Reliquien der Heiligen Gallus und Ulrich sind sicherlich ebenfalls über die familiären Verbindungen der Äbtissin Mathilde nach Essen gekommen. Beide stehen in Verbindung mit dem Kloster Einsiedeln (Kanton Schwyz, Schweiz), in dem Mathildes Mutter Reginhild ihre Grablege fand und dem sie selbst eine Schenkung machte. In der Essener Sakramentarhandschrift D2 finden sich dem heiligen Gallus gewidmete Messtexte.12)

Die Reliquien des heiligen Kunibert stammen wahrscheinlich aus Köln, wo der Heilige von 623 bis 663 als Bischof wirkte. Vermutlich direkt aus dem 799 gegründeten Kloster Werden kamen die Reliquien des heiligen Liudger nach Essen. Seine Verehrung in Essen ist durch Messtexte in liturgischen Handschriften des 10. Jahrhunderts belegt.13) Der heilige Hieronymus ist schon durch seine in mehreren Evangeliaren des 10. und 11. Jahrhunderts enthaltenen Schriften und ihm gewidmete Messtexte in Essen präsent.14)

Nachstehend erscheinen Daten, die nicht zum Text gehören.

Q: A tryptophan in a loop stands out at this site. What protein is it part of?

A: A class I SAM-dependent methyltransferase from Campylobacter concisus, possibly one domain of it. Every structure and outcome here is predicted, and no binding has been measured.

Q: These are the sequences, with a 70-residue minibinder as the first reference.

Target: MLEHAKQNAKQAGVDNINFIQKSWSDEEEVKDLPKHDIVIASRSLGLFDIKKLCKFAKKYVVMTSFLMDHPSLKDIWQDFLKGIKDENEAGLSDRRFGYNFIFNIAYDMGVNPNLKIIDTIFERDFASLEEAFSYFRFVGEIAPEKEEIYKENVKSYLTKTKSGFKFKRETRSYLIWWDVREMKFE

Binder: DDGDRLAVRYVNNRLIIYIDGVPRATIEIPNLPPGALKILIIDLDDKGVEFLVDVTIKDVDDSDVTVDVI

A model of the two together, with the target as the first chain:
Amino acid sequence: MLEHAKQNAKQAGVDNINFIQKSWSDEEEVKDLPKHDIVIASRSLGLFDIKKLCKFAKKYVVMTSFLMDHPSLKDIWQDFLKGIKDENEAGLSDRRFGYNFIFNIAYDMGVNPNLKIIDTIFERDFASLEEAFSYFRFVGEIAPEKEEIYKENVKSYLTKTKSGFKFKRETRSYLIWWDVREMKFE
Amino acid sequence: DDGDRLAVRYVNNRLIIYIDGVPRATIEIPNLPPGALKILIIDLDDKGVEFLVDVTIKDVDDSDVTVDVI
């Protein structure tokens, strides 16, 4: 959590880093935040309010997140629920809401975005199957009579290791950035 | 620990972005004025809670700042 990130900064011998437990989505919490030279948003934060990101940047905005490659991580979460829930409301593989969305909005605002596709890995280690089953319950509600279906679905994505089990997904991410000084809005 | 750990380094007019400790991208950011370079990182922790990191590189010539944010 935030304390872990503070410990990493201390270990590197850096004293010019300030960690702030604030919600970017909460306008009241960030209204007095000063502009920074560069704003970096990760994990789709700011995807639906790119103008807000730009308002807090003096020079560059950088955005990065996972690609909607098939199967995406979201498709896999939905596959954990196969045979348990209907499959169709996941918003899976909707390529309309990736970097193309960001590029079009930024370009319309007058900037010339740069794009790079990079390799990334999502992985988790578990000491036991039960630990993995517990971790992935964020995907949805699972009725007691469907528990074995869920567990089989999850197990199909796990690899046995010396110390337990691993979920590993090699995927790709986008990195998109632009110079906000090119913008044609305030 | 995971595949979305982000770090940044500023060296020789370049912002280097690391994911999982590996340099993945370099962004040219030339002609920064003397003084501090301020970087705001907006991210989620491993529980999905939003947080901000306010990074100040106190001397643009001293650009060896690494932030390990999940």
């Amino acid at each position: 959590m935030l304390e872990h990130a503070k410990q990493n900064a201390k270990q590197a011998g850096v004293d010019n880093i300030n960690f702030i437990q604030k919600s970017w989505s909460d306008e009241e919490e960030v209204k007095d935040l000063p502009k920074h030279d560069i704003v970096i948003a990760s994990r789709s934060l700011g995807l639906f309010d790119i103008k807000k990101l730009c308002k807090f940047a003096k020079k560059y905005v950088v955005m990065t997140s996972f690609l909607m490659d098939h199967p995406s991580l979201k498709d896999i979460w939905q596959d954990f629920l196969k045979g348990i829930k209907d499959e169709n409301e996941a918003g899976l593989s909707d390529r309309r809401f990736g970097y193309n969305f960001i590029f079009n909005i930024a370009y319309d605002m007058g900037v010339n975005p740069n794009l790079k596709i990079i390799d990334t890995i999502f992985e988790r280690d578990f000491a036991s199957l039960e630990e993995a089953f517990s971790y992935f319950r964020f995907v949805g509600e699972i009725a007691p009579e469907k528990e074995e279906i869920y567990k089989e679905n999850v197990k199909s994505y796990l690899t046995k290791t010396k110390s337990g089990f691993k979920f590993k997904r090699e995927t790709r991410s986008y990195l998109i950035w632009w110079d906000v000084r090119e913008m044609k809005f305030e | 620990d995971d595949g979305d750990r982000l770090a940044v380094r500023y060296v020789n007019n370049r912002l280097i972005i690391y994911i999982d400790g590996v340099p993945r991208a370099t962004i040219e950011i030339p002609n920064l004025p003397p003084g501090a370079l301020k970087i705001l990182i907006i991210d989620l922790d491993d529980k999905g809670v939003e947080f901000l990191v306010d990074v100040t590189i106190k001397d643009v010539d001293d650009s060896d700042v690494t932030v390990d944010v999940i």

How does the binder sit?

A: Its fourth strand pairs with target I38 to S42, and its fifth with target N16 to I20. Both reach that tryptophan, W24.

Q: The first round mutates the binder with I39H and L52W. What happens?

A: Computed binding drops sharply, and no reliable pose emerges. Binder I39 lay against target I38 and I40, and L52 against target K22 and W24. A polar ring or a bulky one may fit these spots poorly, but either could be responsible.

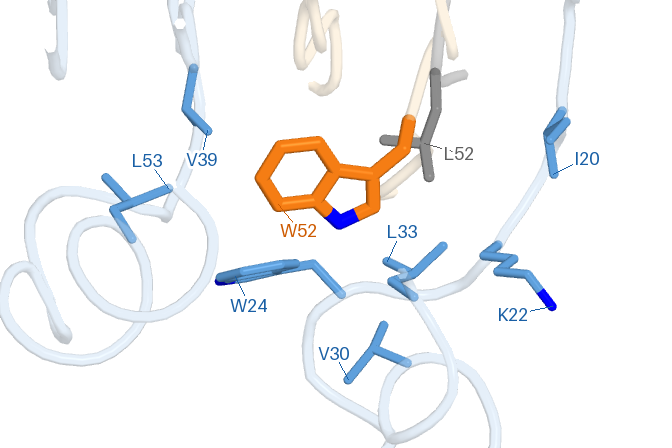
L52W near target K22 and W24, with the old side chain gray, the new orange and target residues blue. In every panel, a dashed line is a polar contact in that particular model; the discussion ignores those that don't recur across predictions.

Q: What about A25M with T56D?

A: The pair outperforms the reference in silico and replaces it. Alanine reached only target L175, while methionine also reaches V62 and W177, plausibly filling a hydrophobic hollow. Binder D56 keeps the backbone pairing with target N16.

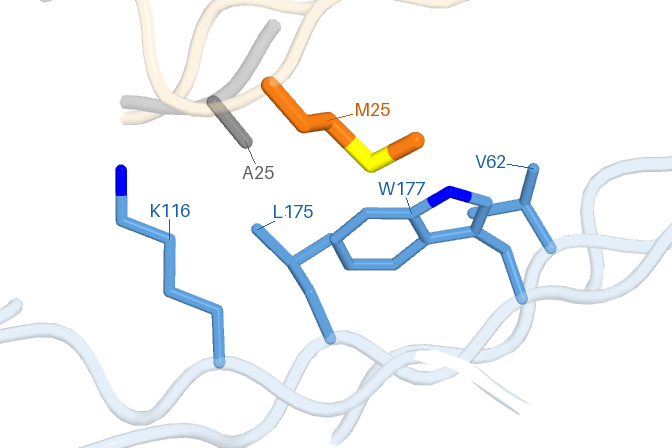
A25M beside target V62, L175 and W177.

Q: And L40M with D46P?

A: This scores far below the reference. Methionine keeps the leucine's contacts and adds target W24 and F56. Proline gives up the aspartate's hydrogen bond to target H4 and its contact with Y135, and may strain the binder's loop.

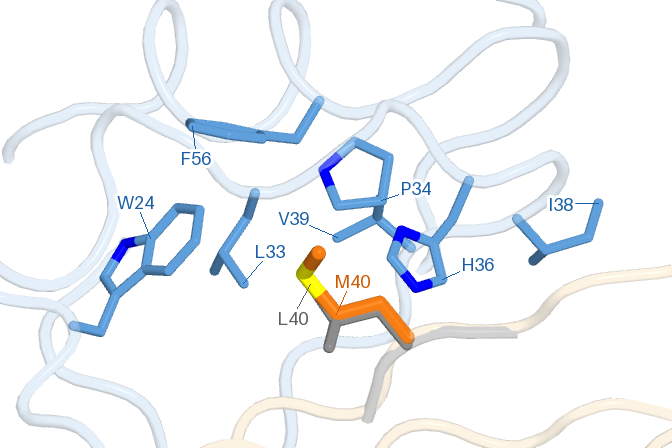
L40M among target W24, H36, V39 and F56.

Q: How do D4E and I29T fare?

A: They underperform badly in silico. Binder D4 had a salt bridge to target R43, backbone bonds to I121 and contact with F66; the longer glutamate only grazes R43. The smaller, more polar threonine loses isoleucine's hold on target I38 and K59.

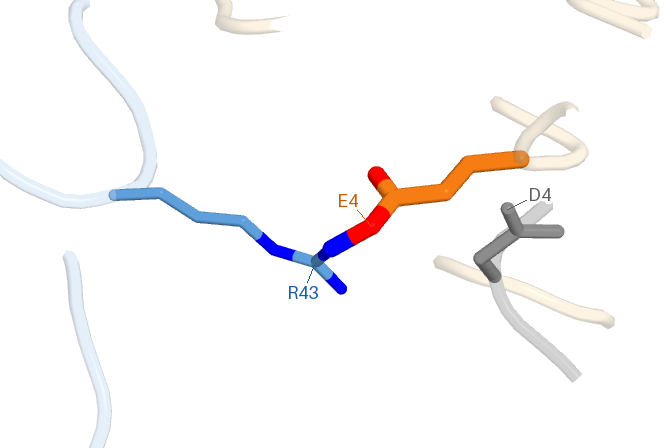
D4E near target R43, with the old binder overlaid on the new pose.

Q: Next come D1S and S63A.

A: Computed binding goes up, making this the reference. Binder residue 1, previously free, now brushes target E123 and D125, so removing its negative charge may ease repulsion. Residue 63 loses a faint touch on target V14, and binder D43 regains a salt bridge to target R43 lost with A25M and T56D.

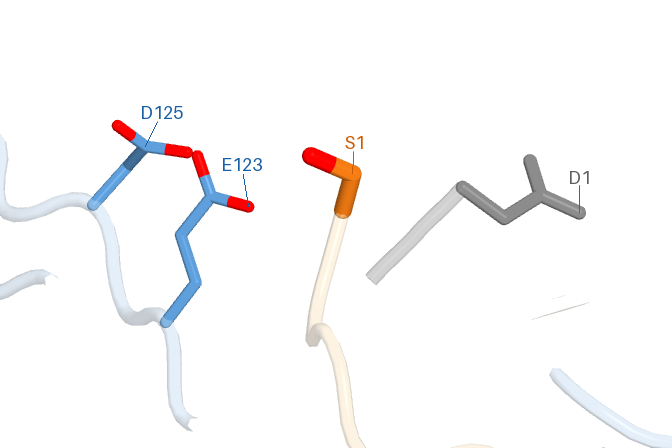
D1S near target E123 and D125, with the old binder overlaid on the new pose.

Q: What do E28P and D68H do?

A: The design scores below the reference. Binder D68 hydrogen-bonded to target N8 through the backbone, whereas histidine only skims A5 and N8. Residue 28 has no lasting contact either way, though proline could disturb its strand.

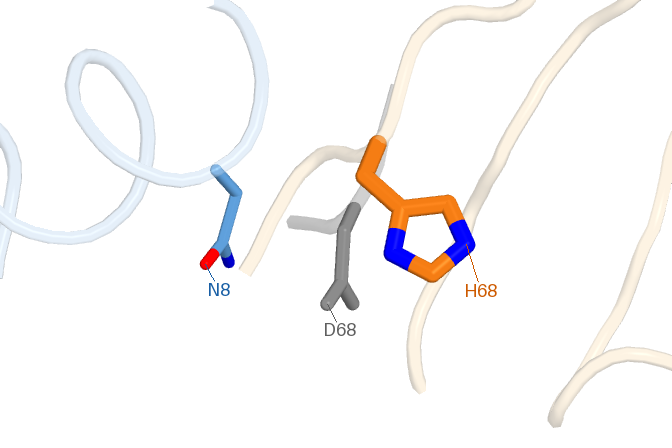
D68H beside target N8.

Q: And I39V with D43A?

Das Altarsepulchrum enthält also Reliquien, die z. T. schon während des Abbatiats der Äbtissin Mathilde (um 973–1011) nach Essen gelangt sind. Die Zusammenstellung in einem Behältnis ist aber vermutlich erst in der Regierungszeit der Äbtissin Theophanu erfolgt.

Anmerkungen

  1. Inv.-Nr. 225 (E/r2).
  2. Zum Abbruch der Altäre 1755 Arens, Liber ordinarius, S. 268. Der Florinusaltar befand sich im nördlichen Seitenschiff hinter dem dritten Pfeiler von Osten.
  3. Nr. 17, 29, 30 , 31, 32, 33, 34; vgl. Einleitung 5. 6.
  4. Vgl. auch die Schriftausführung bei Nr. 17 und 31.
  5. Vgl. die Übersicht bei Bodarwé, Martyrs, S. 362. Die Kalendarien sind in den Handschriften Ms. D1, Ms. D2 und Ms. D3 in der ULB Düsseldorf enthalten; zu den Handschriften vgl. Bodarwé, Sanctimoniales, S. 389–397.
  6. Kat. Paderborn 2009, S. 452, Nr. 176 (H. R[öckelein]).
  7. Bodarwé, Sanctimoniales, S. 391, 393, 396f.
  8. Die Herkunft der Reliquien in den Altarsepulchren und die Verehrung der Heiligen in Essen wurden von Röckelein, Kult, passim, untersucht. Bodarwé, Martyrs, S. 362, stellt die Einträge der Heiligen in Essener Kalendarien des 10. Jh. und zugehörige Messtexte zusammen. Auf diesen Ergebnissen basieren die folgenden Erläuterungen.
  9. Zur Bedeutung dieses Heiligen in Essen Röckelein, Kult, S. 60–66.
  10. Ebd., S. 85f.
  11. Nr. 69.
  12. ULB Düsseldorf, Ms. D2. Bodarwé, Martyrs, S. 362; dies., Sanctimoniales, S. 392ff. Eine im 3. V. des 10. Jh. von einer Essener Schreiberin hergestellte Abschrift der von Walahfrid Strabo verfassten Vita St. Galli (Bern, Burgerbibliothek, Cod.477, vgl. ebd., S. 369f.) befand sich vielleicht zeitweilig im Stift: ebd., S. 270.
  13. Bodarwé, Sanctimoniales, S. 390, 394; S. 269, 337. Wahrscheinlich war im Stift auch eine Vita vorhanden.
  14. Ebd., S. 410, 439, 446; 391, 394.

Nachweise

  1. Bodarwé, Martyrs, S. 362.
  2. Röckelein, Reliquienbehältnisse, S. 143, mit Abb. 12, S. 130.

Zitierhinweis:
DI 81, Stadt Essen, Nr. 11 (Sonja Hermann), in: www.inschriften.net, urn:nbn:de:0238-di081d007k0001103.